As the Englishmen's convoy got underway, they were joined by more natives on the water.
In a very short time there were thirty or forty canoes in our train, each full of natives, each with a column of blue smoke rising from the fire amidships, and almost all the men in them shouting at the full power of their deep sonorous voices. As we pursued a winding course around the bases of high rocks or between islets covered with wood, continual additions were made to our attendents; and the day being very fine, without a breeze to ruffle the water, it was a scene which carried one's thoughts to the South Sea Islands, but in Tierra del Fuego almost appeared like a dream.
So this flotilla passed through the Murray Narrows to Woollya, the place where Jemmy Button had first been taken from a canoe. As they reached Ponsonby Sound at the southern end of the narrows, Jemmy recognized where he was. He now guided the boats into the quiet cove where he had once lived. There were only a few natives ashore. The women ran away, the remaining men nervously watched the boats land.
FitzRoy was immediately happy with the look of the place.
Rising gently from the waterside, there [were] considerable spaces of clear pasture land, well-watered by brooks, and backed by hills
of moderate height, where we afterwards found woods of the finest timber trees in the country. Rich grass and some beautiful flowers, which none of us had ever seen, pleased us when we landed, and augured well for the growth of our garden seeds.

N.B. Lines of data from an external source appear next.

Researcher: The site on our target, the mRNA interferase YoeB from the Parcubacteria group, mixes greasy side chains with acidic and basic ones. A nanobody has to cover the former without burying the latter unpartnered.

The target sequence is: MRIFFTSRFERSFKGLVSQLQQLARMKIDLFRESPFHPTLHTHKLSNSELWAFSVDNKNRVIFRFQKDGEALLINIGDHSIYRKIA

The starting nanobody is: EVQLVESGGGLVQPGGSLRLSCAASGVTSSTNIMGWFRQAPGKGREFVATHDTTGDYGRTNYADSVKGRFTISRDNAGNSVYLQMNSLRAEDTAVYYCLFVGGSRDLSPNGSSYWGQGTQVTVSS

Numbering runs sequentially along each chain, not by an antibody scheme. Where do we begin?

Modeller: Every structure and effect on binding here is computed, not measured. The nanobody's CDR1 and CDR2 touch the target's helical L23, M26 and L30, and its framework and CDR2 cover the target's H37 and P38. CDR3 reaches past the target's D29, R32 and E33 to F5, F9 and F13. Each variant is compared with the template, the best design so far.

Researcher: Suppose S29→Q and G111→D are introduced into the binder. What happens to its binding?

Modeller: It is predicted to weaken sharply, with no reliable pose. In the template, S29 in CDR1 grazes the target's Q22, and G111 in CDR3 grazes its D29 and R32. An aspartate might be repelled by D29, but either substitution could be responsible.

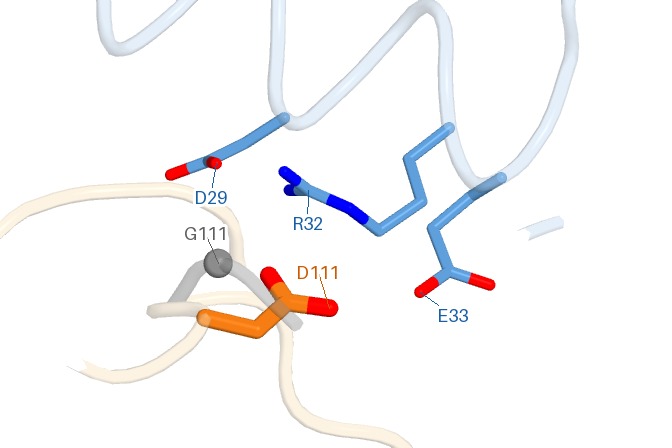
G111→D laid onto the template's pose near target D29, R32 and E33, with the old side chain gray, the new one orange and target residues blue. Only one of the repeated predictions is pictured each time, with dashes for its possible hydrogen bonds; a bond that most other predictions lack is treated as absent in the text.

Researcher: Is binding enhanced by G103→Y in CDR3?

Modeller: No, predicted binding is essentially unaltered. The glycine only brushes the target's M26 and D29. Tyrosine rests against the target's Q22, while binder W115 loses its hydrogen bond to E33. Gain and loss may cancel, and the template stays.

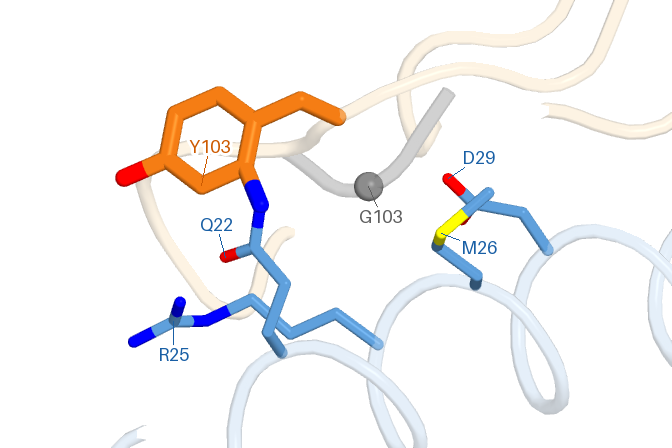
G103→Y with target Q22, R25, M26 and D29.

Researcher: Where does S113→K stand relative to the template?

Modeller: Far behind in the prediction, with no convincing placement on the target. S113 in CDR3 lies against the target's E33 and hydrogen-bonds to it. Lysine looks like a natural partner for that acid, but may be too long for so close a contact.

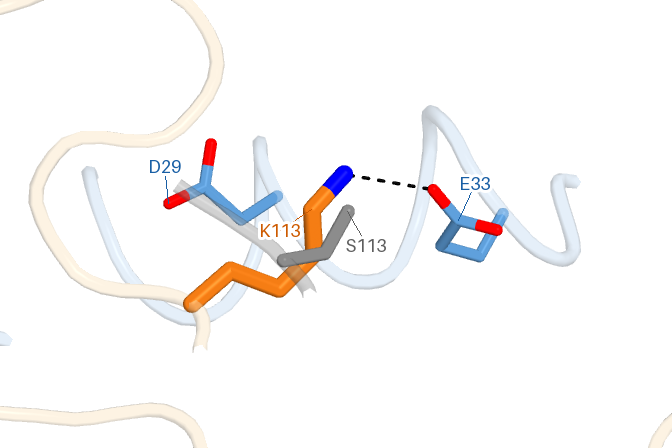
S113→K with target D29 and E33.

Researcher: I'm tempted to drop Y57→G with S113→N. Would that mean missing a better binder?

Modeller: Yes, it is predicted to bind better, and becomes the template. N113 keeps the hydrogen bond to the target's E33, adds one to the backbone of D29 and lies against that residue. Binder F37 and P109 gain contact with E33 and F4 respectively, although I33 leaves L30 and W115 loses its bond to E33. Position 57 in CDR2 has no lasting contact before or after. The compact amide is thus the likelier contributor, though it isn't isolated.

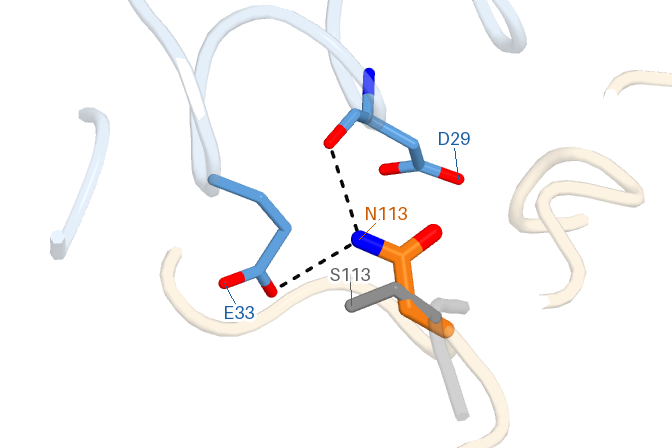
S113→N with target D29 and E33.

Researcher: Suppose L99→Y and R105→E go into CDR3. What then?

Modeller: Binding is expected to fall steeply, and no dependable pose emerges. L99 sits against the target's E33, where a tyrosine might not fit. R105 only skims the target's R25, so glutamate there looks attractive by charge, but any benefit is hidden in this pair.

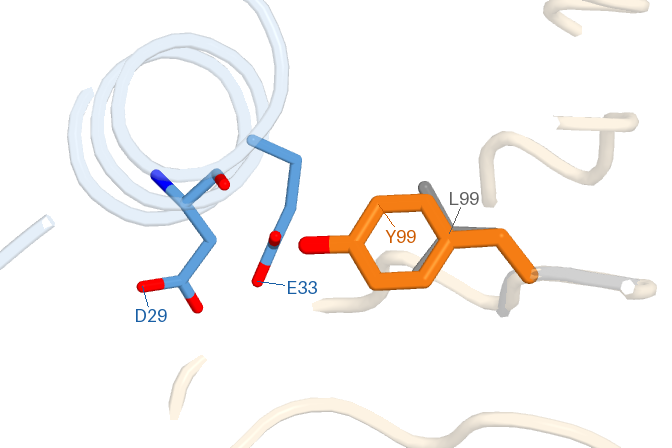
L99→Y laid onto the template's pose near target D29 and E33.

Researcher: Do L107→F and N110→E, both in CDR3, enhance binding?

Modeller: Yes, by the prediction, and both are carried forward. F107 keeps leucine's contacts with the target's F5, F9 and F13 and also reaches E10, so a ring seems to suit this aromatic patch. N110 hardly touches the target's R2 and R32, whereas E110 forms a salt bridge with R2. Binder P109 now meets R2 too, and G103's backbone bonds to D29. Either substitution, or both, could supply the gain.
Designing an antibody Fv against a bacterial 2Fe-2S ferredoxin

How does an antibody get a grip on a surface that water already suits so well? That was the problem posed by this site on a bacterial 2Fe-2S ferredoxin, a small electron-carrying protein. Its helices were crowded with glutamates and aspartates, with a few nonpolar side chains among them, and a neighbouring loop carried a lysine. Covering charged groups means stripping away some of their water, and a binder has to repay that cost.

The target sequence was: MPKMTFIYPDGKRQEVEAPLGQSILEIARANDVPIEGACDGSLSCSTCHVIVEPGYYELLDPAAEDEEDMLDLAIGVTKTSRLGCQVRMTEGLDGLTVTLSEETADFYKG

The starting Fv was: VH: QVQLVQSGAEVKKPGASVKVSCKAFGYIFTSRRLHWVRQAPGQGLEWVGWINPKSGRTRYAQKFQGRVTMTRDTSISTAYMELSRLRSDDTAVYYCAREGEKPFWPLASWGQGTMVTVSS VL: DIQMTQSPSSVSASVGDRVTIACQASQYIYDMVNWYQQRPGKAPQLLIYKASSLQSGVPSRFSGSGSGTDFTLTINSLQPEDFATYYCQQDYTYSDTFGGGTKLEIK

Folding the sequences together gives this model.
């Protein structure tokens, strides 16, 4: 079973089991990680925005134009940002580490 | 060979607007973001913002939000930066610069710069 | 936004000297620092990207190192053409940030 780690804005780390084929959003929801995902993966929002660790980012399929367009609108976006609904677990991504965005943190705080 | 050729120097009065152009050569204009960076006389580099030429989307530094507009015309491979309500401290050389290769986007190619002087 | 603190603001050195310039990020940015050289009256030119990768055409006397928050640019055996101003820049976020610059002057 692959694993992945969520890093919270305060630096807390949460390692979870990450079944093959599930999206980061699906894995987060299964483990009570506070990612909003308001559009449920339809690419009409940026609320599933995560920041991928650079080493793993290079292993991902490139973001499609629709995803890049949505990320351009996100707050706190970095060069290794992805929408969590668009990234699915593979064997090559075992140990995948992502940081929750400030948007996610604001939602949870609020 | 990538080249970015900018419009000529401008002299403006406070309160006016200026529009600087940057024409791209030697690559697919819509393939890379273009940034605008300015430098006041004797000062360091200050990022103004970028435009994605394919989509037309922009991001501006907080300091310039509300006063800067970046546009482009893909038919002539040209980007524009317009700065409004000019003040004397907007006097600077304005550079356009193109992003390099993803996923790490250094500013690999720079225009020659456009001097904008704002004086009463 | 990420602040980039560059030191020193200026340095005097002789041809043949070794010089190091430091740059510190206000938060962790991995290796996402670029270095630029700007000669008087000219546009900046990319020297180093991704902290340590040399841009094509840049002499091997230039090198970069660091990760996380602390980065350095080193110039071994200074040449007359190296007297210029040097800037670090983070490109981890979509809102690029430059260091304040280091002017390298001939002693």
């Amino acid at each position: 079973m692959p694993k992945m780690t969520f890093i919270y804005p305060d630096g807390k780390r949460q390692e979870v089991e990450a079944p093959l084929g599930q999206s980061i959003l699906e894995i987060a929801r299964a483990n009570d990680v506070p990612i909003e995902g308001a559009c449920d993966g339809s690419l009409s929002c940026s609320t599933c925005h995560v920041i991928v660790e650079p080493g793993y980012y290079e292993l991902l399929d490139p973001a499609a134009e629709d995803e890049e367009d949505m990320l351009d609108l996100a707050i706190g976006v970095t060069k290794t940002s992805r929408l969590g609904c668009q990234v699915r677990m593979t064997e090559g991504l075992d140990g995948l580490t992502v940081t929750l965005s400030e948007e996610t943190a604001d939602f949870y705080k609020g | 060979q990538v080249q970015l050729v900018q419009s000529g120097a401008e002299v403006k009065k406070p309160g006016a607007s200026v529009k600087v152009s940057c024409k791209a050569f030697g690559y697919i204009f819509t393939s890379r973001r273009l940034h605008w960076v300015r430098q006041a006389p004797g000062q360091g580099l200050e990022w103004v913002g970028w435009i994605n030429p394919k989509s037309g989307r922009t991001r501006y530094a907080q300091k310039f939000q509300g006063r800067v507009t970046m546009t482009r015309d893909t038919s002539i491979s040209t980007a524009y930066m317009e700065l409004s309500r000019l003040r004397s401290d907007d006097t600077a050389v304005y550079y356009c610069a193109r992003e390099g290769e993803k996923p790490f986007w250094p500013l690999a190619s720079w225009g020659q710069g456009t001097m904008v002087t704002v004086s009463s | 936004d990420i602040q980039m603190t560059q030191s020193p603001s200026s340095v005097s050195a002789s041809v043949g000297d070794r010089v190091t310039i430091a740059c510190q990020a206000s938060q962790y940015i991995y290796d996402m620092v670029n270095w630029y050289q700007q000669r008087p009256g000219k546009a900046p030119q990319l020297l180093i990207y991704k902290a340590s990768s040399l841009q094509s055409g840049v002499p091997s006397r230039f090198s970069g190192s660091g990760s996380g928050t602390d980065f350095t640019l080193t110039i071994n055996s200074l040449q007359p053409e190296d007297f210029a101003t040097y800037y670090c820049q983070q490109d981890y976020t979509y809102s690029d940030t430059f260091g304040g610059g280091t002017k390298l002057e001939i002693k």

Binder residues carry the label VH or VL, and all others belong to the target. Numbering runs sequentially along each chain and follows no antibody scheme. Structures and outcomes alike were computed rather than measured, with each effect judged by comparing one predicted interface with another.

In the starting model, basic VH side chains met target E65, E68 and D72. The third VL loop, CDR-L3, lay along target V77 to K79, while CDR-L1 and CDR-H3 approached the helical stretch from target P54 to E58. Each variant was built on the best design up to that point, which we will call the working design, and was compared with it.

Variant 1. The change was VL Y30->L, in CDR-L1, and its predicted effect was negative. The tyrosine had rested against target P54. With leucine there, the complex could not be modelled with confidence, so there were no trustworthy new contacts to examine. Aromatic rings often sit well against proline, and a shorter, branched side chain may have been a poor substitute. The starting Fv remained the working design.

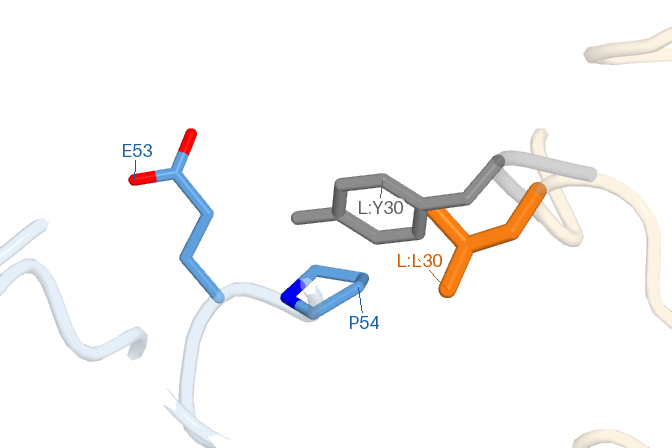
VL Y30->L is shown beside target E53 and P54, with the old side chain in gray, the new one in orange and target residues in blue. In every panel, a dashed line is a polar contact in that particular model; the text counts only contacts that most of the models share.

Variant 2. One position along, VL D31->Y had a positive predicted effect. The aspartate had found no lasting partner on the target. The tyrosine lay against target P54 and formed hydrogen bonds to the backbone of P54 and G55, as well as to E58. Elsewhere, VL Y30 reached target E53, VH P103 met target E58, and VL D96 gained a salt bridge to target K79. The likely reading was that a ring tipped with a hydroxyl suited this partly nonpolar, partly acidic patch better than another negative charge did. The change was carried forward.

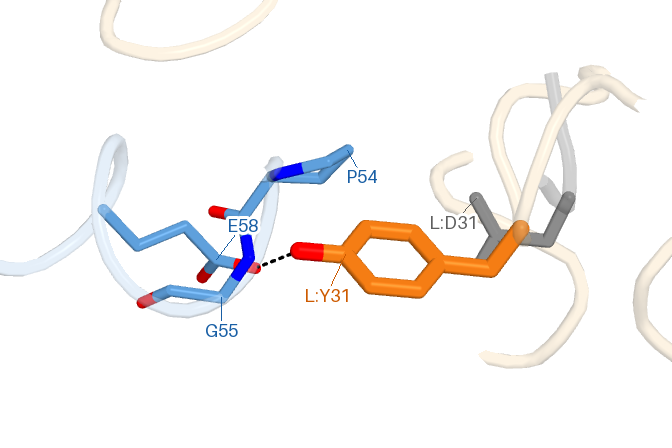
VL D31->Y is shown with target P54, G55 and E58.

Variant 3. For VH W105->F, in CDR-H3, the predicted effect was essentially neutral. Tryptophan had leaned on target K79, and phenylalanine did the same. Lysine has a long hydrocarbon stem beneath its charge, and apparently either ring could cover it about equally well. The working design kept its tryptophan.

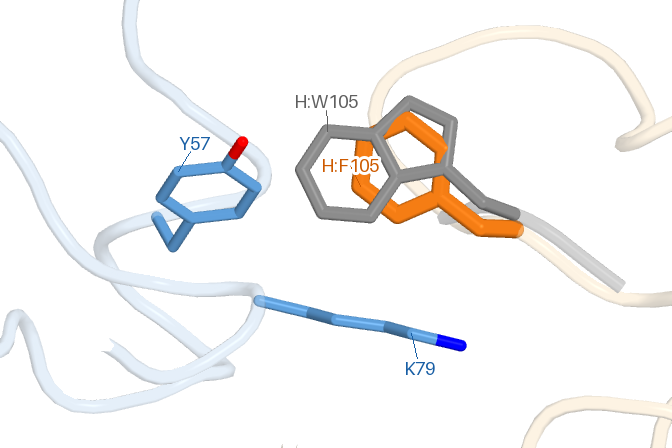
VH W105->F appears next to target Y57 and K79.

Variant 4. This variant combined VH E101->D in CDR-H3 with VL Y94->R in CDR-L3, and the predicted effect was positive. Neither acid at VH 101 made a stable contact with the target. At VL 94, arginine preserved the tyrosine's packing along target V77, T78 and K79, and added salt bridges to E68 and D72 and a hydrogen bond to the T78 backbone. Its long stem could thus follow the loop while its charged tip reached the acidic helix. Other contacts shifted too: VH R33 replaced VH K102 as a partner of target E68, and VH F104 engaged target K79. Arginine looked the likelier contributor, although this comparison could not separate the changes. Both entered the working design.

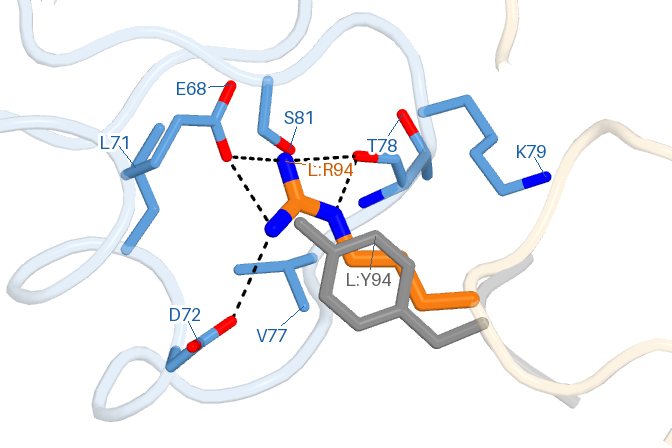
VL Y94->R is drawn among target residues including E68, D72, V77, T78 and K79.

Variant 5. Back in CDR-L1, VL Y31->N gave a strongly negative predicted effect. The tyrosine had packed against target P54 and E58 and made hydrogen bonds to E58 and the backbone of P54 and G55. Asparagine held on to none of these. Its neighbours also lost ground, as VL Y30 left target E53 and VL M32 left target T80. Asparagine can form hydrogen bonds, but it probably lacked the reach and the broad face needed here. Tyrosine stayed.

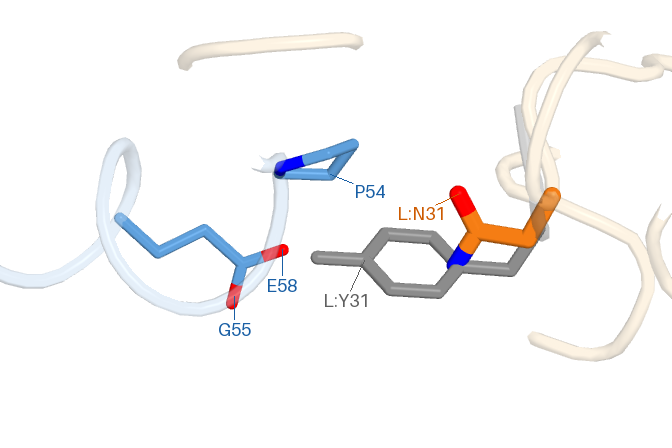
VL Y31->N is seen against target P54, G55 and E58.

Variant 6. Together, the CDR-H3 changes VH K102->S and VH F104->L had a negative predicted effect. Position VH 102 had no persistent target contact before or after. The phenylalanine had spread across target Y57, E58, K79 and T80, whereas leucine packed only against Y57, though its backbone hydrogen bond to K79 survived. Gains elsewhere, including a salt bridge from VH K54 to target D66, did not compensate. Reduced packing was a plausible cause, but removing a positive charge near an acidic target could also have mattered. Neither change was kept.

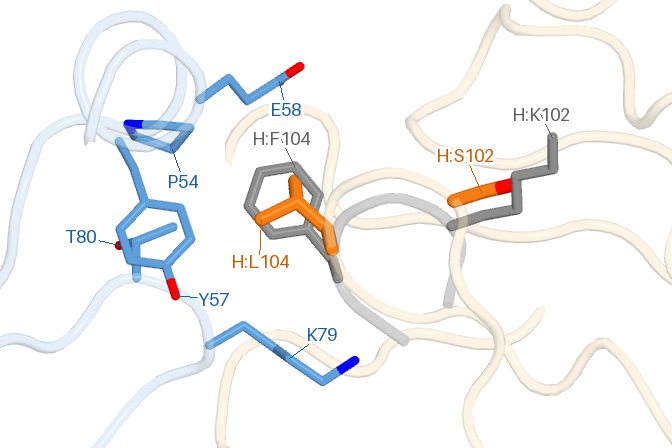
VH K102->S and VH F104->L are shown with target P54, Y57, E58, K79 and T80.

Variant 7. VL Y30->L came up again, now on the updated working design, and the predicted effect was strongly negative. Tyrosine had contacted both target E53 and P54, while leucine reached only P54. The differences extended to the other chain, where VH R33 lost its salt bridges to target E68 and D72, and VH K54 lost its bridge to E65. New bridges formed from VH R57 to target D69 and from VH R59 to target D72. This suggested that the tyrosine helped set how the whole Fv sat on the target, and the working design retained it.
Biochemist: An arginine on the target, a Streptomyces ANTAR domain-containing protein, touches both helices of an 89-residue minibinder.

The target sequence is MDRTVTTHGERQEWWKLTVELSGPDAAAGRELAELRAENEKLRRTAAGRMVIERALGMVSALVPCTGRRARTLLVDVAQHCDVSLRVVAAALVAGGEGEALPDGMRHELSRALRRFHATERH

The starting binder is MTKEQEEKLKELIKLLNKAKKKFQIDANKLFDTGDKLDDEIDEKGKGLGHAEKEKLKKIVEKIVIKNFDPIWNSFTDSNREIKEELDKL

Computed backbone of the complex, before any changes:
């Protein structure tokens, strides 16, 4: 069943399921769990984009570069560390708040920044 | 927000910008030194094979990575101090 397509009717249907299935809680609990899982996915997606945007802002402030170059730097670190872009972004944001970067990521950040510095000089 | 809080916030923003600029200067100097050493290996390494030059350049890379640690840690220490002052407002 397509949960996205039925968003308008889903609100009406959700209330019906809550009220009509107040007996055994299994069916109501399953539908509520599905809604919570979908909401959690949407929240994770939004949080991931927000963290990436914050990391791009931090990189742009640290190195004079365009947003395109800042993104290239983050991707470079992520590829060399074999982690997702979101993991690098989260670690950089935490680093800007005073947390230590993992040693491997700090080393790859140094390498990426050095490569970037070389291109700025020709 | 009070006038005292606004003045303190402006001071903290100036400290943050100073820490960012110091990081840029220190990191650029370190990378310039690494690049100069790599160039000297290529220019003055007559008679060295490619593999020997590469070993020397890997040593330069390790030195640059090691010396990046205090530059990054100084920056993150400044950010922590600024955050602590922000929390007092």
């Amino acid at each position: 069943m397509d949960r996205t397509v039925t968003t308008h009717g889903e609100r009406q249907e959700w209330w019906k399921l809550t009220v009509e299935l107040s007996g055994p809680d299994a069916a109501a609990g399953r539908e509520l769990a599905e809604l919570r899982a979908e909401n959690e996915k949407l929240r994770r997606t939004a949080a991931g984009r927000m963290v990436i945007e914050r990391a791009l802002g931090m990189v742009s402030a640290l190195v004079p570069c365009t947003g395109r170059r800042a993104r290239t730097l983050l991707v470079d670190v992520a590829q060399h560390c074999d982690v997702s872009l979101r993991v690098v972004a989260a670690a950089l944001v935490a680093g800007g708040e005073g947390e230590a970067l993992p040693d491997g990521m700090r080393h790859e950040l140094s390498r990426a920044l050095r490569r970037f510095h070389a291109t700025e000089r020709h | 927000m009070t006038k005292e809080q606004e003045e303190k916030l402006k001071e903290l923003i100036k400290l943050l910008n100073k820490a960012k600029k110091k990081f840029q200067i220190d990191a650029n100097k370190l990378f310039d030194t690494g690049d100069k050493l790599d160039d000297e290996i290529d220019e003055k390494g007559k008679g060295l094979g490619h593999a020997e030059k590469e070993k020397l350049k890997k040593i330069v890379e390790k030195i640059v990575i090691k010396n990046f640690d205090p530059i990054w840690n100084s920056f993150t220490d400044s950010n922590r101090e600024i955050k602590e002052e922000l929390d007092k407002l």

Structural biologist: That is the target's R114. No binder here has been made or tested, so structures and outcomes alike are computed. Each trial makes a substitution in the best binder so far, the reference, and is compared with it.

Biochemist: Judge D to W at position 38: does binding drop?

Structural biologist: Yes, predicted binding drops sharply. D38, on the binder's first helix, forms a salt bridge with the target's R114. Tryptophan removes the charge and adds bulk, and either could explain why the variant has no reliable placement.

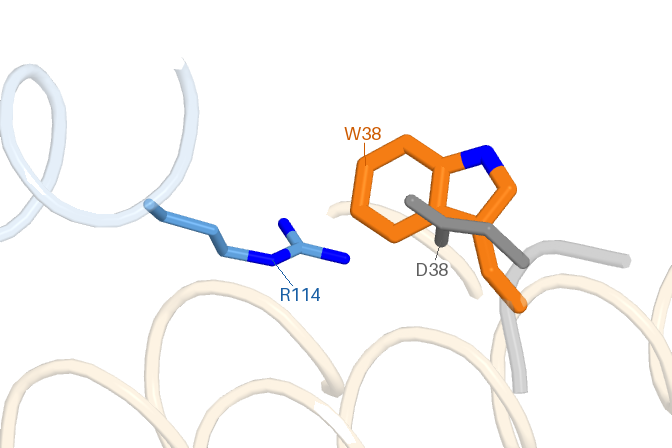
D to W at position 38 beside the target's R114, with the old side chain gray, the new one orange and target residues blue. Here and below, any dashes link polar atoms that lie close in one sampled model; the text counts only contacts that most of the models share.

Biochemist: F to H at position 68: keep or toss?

The English sailors pulled hard to stay ahead of the following canoes. As soon as they were ashore, the marines marked a boundary line on the ground with spades and spaced themselves out to guard the enclosed site on which the seamen now set to work erecting the settlement's wigwams and digging a garden. The canoes began arriving, and more natives gathered on the shore. York and Jemmy were kept busy explaining to them the meaning of the boundary line, and what was happening, and the natives squatted down to watch.